**WORK REQUEST**:
In the copy you make of the entries, no picture should appear, and every word must match.

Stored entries

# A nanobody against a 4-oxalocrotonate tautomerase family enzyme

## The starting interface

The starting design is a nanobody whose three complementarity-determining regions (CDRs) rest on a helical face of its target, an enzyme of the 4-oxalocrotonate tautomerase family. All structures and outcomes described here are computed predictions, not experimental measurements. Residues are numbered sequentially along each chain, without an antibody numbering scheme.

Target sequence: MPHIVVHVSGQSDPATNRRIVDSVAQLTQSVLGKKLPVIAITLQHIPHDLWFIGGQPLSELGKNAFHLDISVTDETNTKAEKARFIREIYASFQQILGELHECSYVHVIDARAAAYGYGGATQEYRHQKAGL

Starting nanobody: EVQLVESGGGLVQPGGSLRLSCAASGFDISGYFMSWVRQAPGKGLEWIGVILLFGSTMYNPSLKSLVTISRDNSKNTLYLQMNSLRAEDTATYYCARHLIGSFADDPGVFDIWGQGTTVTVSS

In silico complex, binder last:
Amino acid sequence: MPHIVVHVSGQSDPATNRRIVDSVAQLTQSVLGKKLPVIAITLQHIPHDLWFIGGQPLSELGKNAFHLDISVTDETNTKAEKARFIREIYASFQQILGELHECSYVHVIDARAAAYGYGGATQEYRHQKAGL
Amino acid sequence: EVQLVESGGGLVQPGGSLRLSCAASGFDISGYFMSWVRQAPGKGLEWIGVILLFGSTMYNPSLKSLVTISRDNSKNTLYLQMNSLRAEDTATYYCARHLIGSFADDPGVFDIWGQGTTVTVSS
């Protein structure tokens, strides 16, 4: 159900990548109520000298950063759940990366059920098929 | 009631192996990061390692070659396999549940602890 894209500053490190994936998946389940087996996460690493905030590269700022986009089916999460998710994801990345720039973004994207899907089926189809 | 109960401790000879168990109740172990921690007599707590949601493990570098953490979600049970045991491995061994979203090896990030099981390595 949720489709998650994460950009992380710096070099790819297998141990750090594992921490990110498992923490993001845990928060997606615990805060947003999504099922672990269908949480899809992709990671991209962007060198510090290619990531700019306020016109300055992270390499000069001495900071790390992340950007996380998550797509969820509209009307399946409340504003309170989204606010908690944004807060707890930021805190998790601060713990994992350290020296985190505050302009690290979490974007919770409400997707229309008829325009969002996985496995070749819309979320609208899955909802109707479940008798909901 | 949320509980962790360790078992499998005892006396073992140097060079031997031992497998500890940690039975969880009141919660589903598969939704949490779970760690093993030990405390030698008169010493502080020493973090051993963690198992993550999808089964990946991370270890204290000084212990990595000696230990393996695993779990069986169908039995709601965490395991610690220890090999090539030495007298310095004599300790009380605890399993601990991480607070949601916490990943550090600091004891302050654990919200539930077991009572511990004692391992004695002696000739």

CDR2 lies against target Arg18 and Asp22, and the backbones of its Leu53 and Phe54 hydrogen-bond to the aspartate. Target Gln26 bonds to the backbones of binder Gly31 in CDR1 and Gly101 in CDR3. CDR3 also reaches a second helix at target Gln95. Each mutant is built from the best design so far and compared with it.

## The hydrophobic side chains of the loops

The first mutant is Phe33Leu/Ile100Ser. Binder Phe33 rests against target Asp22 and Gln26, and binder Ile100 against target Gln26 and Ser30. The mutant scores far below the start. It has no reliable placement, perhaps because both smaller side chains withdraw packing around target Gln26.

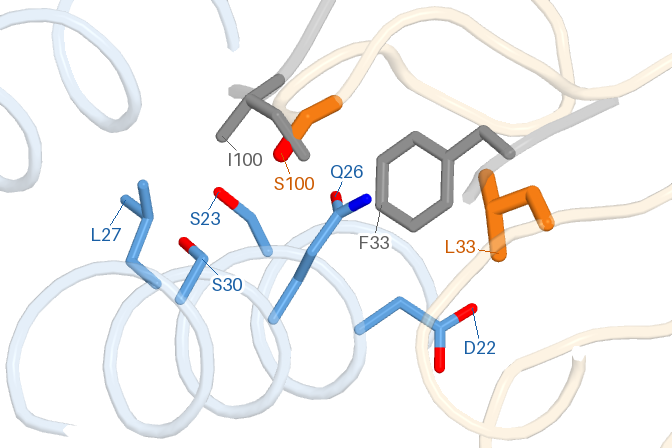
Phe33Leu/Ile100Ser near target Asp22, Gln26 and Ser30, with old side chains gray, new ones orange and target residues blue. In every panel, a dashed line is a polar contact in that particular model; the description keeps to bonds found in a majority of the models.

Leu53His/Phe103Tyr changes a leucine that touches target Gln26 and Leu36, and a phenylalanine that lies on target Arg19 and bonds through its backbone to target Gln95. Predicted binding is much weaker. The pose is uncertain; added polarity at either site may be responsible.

**REPLY**:
# A nanobody against a 4-oxalocrotonate tautomerase family enzyme

## The starting interface

The starting design is a nanobody whose three complementarity-determining regions (CDRs) rest on a helical face of its target, an enzyme of the 4-oxalocrotonate tautomerase family. All structures and outcomes described here are computed predictions, not experimental measurements. Residues are numbered sequentially along each chain, without an antibody numbering scheme.

Target sequence: MPHIVVHVSGQSDPATNRRIVDSVAQLTQSVLGKKLPVIAITLQHIPHDLWFIGGQPLSELGKNAFHLDISVTDETNTKAEKARFIREIYASFQQILGELHECSYVHVIDARAAAYGYGGATQEYRHQKAGL

Starting nanobody: EVQLVESGGGLVQPGGSLRLSCAASGFDISGYFMSWVRQAPGKGLEWIGVILLFGSTMYNPSLKSLVTISRDNSKNTLYLQMNSLRAEDTATYYCARHLIGSFADDPGVFDIWGQGTTVTVSS

In silico complex, binder last:
Amino acid sequence: MPHIVVHVSGQSDPATNRRIVDSVAQLTQSVLGKKLPVIAITLQHIPHDLWFIGGQPLSELGKNAFHLDISVTDETNTKAEKARFIREIYASFQQILGELHECSYVHVIDARAAAYGYGGATQEYRHQKAGL
Amino acid sequence: EVQLVESGGGLVQPGGSLRLSCAASGFDISGYFMSWVRQAPGKGLEWIGVILLFGSTMYNPSLKSLVTISRDNSKNTLYLQMNSLRAEDTATYYCARHLIGSFADDPGVFDIWGQGTTVTVSS
């Protein structure tokens, strides 16, 4: 159900990548109520000298950063759940990366059920098929 | 009631192996990061390692070659396999549940602890 894209500053490190994936998946389940087996996460690493905030590269700022986009089916999460998710994801990345720039973004994207899907089926189809 | 109960401790000879168990109740172990921690007599707590949601493990570098953490979600049970045991491995061994979203090896990030099981390595 949720489709998650994460950009992380710096070099790819297998141990750090594992921490990110498992923490993001845990928060997606615990805060947003999504099922672990269908949480899809992709990671991209962007060198510090290619990531700019306020016109300055992270390499000069001495900071790390992340950007996380998550797509969820509209009307399946409340504003309170989204606010908690944004807060707890930021805190998790601060713990994992350290020296985190505050302009690290979490974007919770409400997707229309008829325009969002996985496995070749819309979320609208899955909802109707479940008798909901 | 949320509980962790360790078992499998005892006396073992140097060079031997031992497998500890940690039975969880009141919660589903598969939704949490779970760690093993030990405390030698008169010493502080020493973090051993963690198992993550999808089964990946991370270890204290000084212990990595000696230990393996695993779990069986169908039995709601965490395991610690220890090999090539030495007298310095004599300790009380605890399993601990991480607070949601916490990943550090600091004891302050654990919200539930077991009572511990004692391992004695002696000739």

CDR2 lies against target Arg18 and Asp22, and the backbones of its Leu53 and Phe54 hydrogen-bond to the aspartate. Target Gln26 bonds to the backbones of binder Gly31 in CDR1 and Gly101 in CDR3. CDR3 also reaches a second helix at target Gln95. Each mutant is built from the best design so far and compared with it.

## The hydrophobic side chains of the loops

The first mutant is Phe33Leu/Ile100Ser. Binder Phe33 rests against target Asp22 and Gln26, and binder Ile100 against target Gln26 and Ser30. The mutant scores far below the start. It has no reliable placement, perhaps because both smaller side chains withdraw packing around target Gln26.

Phe33Leu/Ile100Ser near target Asp22, Gln26 and Ser30, with old side chains gray, new ones orange and target residues blue. In every panel, a dashed line is a polar contact in that particular model; the description keeps to bonds found in a majority of the models.

Leu53His/Phe103Tyr changes a leucine that touches target Gln26 and Leu36, and a phenylalanine that lies on target Arg19 and bonds through its backbone to target Gln95. Predicted binding is much weaker. The pose is uncertain; added polarity at either site may be responsible.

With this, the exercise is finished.